# [What you will do]
The word "described" marks the lines you need; copy each of them from the data.

# [Information]
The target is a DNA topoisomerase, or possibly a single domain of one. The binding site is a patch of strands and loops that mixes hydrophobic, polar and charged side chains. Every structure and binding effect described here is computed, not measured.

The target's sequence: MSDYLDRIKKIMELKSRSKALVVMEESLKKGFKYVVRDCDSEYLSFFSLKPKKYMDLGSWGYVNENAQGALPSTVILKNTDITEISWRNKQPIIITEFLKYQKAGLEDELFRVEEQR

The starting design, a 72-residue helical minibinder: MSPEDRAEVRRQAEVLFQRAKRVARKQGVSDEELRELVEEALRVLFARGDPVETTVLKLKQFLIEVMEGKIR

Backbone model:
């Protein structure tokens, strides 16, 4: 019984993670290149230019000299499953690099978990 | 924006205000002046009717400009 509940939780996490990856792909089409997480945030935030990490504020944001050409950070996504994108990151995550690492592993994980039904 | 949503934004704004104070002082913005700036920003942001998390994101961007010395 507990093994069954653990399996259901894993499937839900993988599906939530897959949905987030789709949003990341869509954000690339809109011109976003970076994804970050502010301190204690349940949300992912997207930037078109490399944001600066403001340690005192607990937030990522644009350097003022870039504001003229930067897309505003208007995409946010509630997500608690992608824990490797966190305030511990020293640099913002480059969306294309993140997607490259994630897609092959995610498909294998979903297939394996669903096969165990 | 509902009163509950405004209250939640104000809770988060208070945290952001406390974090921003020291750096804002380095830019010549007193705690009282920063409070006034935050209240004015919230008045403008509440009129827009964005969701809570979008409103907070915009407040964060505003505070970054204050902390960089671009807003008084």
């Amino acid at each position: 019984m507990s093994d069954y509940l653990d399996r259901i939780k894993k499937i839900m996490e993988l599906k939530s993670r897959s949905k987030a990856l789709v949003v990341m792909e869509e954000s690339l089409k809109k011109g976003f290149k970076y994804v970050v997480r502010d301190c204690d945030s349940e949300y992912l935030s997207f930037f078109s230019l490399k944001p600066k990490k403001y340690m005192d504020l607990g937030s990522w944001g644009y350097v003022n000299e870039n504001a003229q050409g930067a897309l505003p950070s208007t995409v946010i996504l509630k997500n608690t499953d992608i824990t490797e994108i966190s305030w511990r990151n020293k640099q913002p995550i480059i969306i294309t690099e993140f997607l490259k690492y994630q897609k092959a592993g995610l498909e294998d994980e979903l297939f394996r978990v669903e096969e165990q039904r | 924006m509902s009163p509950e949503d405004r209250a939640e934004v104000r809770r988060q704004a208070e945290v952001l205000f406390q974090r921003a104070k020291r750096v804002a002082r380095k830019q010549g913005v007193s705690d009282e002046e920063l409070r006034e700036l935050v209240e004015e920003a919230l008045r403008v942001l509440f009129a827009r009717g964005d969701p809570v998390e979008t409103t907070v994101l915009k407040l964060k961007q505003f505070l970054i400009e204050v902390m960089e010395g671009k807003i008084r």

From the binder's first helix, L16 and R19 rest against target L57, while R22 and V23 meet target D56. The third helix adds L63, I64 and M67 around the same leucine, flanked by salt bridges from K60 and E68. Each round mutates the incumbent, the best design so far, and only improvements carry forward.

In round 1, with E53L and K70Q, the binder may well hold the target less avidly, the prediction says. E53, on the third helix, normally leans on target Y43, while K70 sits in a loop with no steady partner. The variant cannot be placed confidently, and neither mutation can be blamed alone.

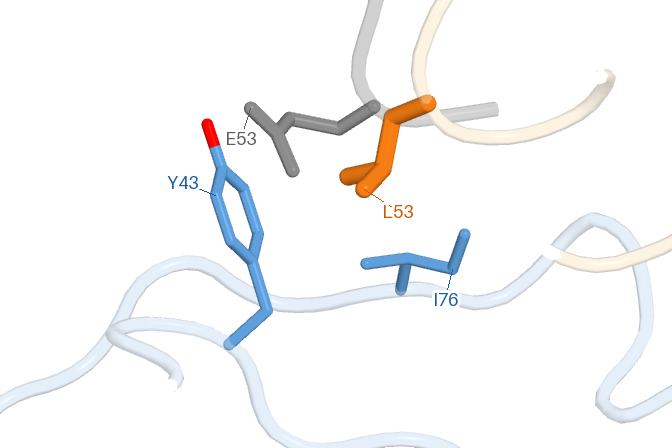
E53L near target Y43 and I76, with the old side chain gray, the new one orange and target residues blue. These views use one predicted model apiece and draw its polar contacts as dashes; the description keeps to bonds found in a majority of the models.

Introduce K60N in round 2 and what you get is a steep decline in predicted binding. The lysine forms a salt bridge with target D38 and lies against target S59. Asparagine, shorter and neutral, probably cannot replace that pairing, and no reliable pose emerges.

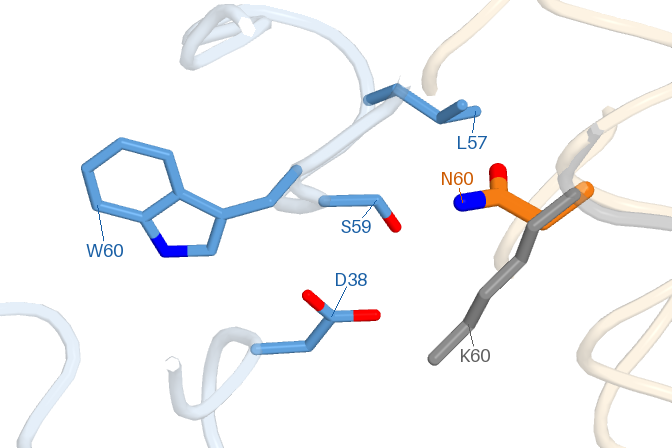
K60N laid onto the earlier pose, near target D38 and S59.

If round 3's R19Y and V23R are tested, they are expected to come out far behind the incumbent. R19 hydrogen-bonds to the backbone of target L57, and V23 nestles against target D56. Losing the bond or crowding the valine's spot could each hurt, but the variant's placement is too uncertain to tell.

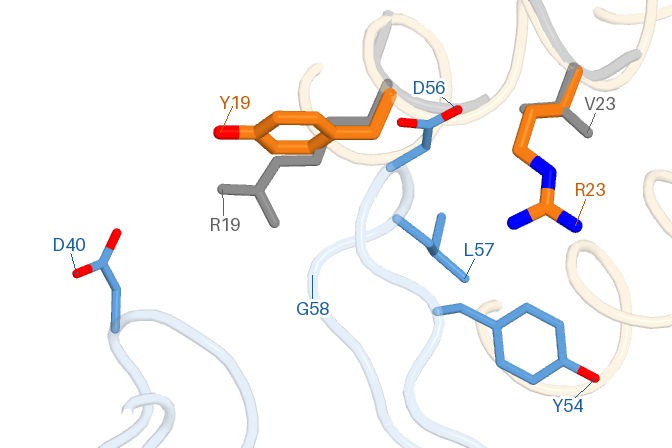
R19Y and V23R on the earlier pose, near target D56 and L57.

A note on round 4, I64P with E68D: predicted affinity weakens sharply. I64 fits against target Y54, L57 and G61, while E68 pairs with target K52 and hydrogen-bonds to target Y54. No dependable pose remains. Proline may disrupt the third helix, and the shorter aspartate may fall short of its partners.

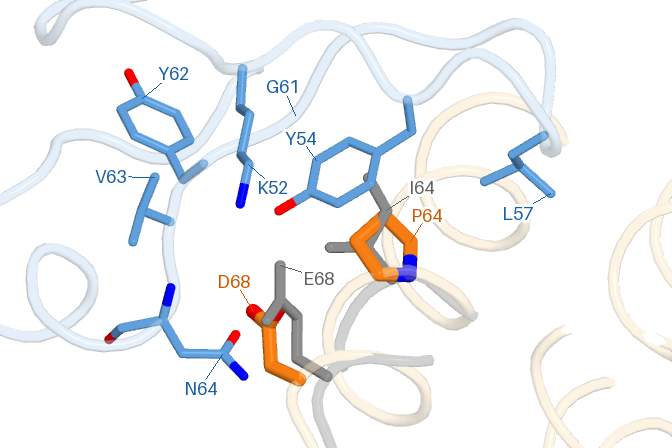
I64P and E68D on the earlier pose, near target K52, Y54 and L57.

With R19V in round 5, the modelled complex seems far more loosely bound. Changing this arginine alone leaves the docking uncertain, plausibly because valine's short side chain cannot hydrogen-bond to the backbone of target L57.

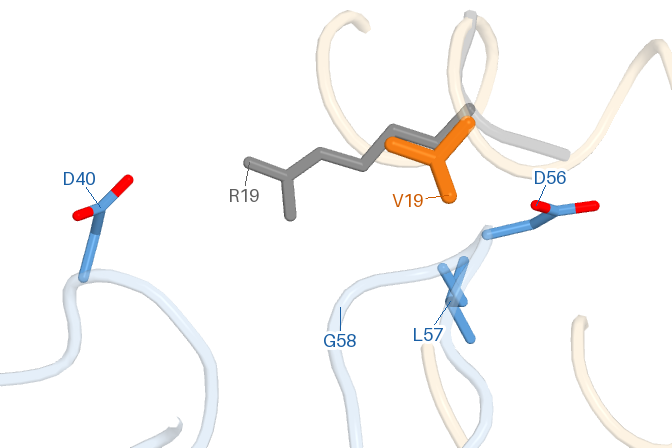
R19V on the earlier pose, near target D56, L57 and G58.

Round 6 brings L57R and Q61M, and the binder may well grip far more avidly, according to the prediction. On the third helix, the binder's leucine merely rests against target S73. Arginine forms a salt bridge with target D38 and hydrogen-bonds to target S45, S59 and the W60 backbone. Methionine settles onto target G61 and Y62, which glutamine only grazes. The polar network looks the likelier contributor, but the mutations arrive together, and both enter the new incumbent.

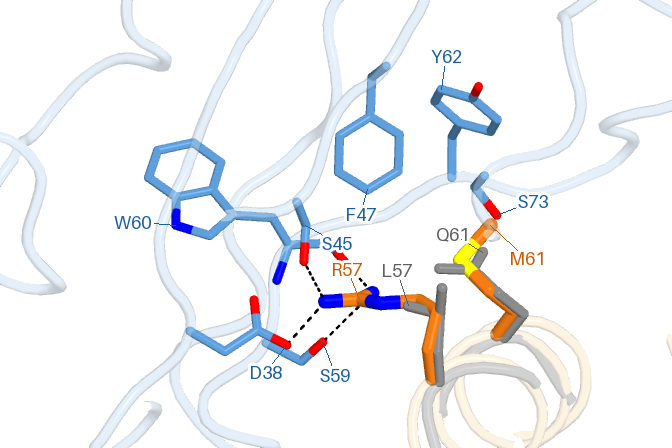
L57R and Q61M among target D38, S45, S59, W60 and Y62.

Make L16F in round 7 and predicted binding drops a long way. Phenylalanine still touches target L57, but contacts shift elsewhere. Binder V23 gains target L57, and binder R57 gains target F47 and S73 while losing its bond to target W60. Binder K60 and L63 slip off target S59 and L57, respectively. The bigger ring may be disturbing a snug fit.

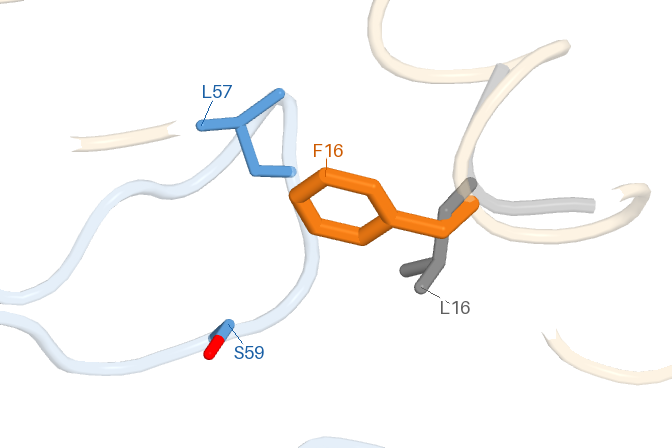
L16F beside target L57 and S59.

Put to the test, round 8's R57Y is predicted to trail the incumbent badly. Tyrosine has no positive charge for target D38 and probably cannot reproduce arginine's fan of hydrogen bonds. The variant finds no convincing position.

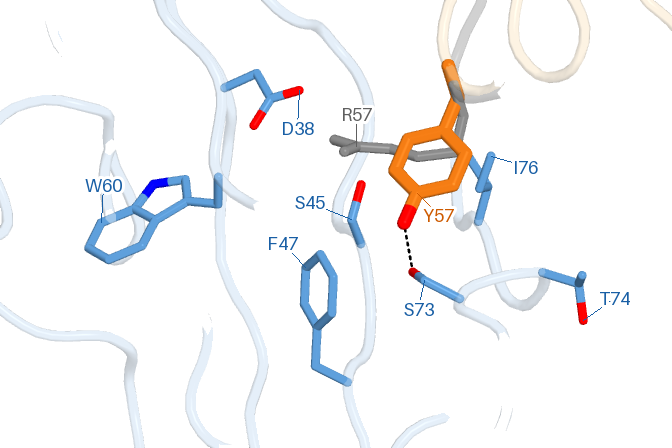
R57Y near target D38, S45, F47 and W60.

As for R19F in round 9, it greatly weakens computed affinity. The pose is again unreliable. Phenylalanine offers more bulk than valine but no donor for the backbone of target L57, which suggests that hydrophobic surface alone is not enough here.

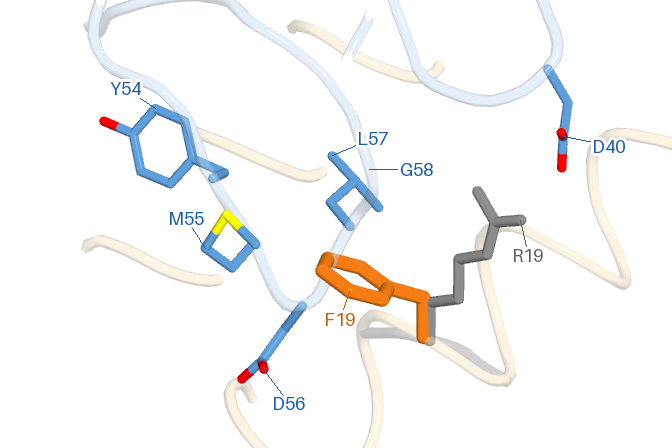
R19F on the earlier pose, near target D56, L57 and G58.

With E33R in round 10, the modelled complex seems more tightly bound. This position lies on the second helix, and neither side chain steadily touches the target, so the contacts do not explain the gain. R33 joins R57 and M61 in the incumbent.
* * *
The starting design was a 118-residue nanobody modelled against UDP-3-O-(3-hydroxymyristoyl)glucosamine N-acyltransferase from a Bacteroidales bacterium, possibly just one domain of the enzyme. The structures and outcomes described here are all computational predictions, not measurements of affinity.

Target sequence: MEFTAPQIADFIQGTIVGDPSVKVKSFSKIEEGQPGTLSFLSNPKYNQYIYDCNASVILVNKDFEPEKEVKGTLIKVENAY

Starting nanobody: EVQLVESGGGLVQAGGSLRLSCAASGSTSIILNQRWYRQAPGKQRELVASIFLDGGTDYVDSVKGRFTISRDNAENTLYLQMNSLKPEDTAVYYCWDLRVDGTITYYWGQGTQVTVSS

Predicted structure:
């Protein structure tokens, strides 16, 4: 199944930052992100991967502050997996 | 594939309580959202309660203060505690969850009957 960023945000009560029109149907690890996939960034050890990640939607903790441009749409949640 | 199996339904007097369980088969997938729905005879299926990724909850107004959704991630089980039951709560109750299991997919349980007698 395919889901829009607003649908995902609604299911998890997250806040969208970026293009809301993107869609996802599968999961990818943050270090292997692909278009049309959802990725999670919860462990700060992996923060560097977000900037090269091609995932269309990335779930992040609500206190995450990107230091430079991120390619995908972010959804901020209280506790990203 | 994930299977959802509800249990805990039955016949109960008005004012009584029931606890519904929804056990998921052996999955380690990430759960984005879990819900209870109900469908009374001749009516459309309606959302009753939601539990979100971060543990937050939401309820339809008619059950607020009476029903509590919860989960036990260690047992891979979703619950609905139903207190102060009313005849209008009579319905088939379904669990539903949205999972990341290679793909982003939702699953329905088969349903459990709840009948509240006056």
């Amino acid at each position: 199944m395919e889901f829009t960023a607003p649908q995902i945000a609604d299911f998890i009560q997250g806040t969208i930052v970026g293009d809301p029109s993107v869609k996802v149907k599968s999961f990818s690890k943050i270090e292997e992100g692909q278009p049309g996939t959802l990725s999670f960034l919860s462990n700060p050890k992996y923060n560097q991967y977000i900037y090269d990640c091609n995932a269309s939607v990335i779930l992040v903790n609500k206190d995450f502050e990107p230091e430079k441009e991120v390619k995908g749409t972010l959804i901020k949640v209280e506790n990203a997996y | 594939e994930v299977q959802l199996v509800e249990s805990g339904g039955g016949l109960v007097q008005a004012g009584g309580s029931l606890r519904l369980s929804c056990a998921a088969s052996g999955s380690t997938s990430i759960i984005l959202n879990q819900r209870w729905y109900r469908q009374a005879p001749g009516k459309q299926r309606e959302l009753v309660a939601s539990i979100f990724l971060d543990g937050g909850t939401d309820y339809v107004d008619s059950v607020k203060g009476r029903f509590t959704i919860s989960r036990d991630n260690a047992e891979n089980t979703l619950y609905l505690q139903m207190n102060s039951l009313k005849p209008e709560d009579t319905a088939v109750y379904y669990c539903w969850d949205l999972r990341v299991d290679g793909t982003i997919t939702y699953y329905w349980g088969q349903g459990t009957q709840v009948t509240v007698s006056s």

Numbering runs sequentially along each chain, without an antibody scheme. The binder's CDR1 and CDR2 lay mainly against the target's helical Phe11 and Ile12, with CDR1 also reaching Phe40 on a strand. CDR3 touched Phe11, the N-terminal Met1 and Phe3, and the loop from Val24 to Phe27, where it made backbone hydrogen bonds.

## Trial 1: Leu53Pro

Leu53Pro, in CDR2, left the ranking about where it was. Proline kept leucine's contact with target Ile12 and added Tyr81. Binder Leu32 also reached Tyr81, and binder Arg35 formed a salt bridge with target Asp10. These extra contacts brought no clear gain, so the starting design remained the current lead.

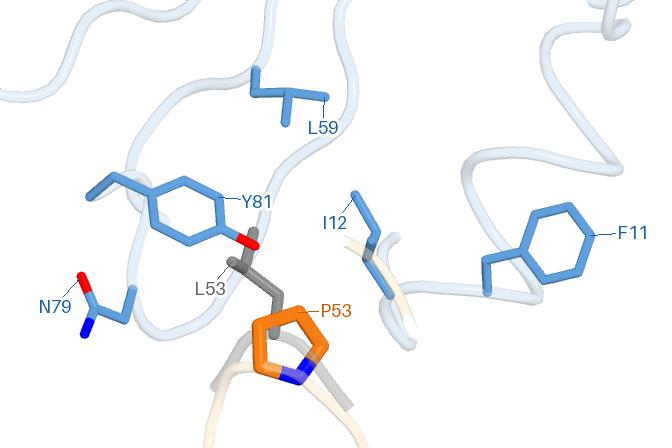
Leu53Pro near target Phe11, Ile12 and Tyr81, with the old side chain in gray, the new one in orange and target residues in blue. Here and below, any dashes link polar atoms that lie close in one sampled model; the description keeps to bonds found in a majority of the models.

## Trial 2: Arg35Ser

# [Answer to this exercise]
The target is a DNA topoisomerase, or possibly a single domain of one. The binding site is a patch of strands and loops that mixes hydrophobic, polar and charged side chains. Every structure and binding effect described here is computed, not measured.
The starting design was a 118-residue nanobody modelled against UDP-3-O-(3-hydroxymyristoyl)glucosamine N-acyltransferase from a Bacteroidales bacterium, possibly just one domain of the enzyme. The structures and outcomes described here are all computational predictions, not measurements of affinity.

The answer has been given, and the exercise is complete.